Donated Wild Life Refuge
Three years ago, Mr. Wertheim a trustee of the American Wildlife Foundation, donated to the government 1,800 acres bordering Carmans River and Great South Bay in Suffolks County as a wild life refuge. He was an honorary trustee of the Federation of Jewish Philanthropies of New York and was former president of the American Jewish Committee. Mr. Wertheim was founder and president of Wertheim & Co, investment bankers, 120 Broadway, Manhattan, and a director of several industrial firms. He was a native of this city and began his business career with the United Cigar Manufacturers Co., now the General Cigar Co. At one time he was a member of the New York State Industrial Board.

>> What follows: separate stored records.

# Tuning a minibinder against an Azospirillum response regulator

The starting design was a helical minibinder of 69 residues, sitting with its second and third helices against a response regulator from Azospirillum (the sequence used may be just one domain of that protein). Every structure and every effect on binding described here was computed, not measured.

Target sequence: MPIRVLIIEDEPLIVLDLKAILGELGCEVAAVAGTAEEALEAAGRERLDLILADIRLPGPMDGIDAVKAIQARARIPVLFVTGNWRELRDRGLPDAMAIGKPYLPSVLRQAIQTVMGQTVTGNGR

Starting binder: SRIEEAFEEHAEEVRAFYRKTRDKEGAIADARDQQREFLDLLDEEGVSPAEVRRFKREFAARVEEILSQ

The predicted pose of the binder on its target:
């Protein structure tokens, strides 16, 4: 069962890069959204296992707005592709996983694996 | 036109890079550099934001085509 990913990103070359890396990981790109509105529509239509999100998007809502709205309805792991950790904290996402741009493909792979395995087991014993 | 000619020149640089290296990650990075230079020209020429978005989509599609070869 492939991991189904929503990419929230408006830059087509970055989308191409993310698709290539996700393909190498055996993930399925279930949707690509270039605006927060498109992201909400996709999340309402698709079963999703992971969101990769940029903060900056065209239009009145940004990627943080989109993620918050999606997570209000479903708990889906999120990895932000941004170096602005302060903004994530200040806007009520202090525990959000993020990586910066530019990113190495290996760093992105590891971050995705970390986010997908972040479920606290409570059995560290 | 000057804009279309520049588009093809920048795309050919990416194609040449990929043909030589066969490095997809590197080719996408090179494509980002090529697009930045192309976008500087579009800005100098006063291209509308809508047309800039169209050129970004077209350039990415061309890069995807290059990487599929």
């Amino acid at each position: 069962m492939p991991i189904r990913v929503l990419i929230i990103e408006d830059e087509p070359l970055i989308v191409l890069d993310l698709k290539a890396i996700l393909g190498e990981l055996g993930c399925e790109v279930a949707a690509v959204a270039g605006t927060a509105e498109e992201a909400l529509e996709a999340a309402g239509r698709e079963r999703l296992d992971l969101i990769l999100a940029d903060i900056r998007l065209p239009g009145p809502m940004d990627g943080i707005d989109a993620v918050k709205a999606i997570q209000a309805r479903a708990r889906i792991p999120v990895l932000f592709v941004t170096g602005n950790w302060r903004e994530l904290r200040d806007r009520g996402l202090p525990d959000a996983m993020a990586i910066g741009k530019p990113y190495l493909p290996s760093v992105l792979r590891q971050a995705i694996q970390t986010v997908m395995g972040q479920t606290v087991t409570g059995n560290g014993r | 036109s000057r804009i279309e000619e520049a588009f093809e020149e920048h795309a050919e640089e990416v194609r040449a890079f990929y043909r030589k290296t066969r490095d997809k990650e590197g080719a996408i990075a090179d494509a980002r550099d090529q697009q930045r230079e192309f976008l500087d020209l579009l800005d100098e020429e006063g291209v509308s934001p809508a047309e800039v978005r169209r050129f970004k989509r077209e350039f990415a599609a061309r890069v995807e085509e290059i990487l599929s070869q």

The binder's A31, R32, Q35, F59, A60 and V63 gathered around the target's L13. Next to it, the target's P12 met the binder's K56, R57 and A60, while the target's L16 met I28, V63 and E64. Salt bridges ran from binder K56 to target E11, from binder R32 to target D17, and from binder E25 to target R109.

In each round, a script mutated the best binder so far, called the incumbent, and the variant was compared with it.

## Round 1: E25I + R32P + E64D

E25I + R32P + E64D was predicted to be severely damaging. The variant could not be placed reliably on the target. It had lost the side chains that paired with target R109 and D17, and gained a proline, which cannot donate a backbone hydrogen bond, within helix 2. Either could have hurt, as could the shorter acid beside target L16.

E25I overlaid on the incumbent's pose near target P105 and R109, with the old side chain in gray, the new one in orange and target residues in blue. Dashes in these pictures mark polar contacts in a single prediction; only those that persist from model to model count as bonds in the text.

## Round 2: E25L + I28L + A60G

During World War II Mr. Wertheim served with the War Production Board.
Surviving are his wife, Mrs. Cecile Berlage Wertheim, and three daughters, Mrs. Josephine W. Pomerance, Mrs. Barbara V. Tuchman and Mrs. Anne W. Langman.
Maurice Wertheim, FWS
Maurice Wertheim Dies 04 Jun 1950, Sun The Los Angeles Times (Los Angeles, California) Newspapers.comMAURICE WERTHEIM DIES
We are very sorry to hear of the untimely and sudden death of Maurice Wertheim, vice-president of the U.S. Chess Federation and president of the Manhattan Chess Club of New York. Mr. Wertheim was responsible for the radio match between the United States and the U.S.S.R. in 1945. The following year he financed the U.S. chess team which played an over-the-board match in Moscow. Your editor knew Mr. Wertheim personally as a fine gentleman, player and generous contributor in time and money to all important chess events in the United States. American chess has indeed suffered a great loss in his passing. Our deepest sympathy to the bereaved family.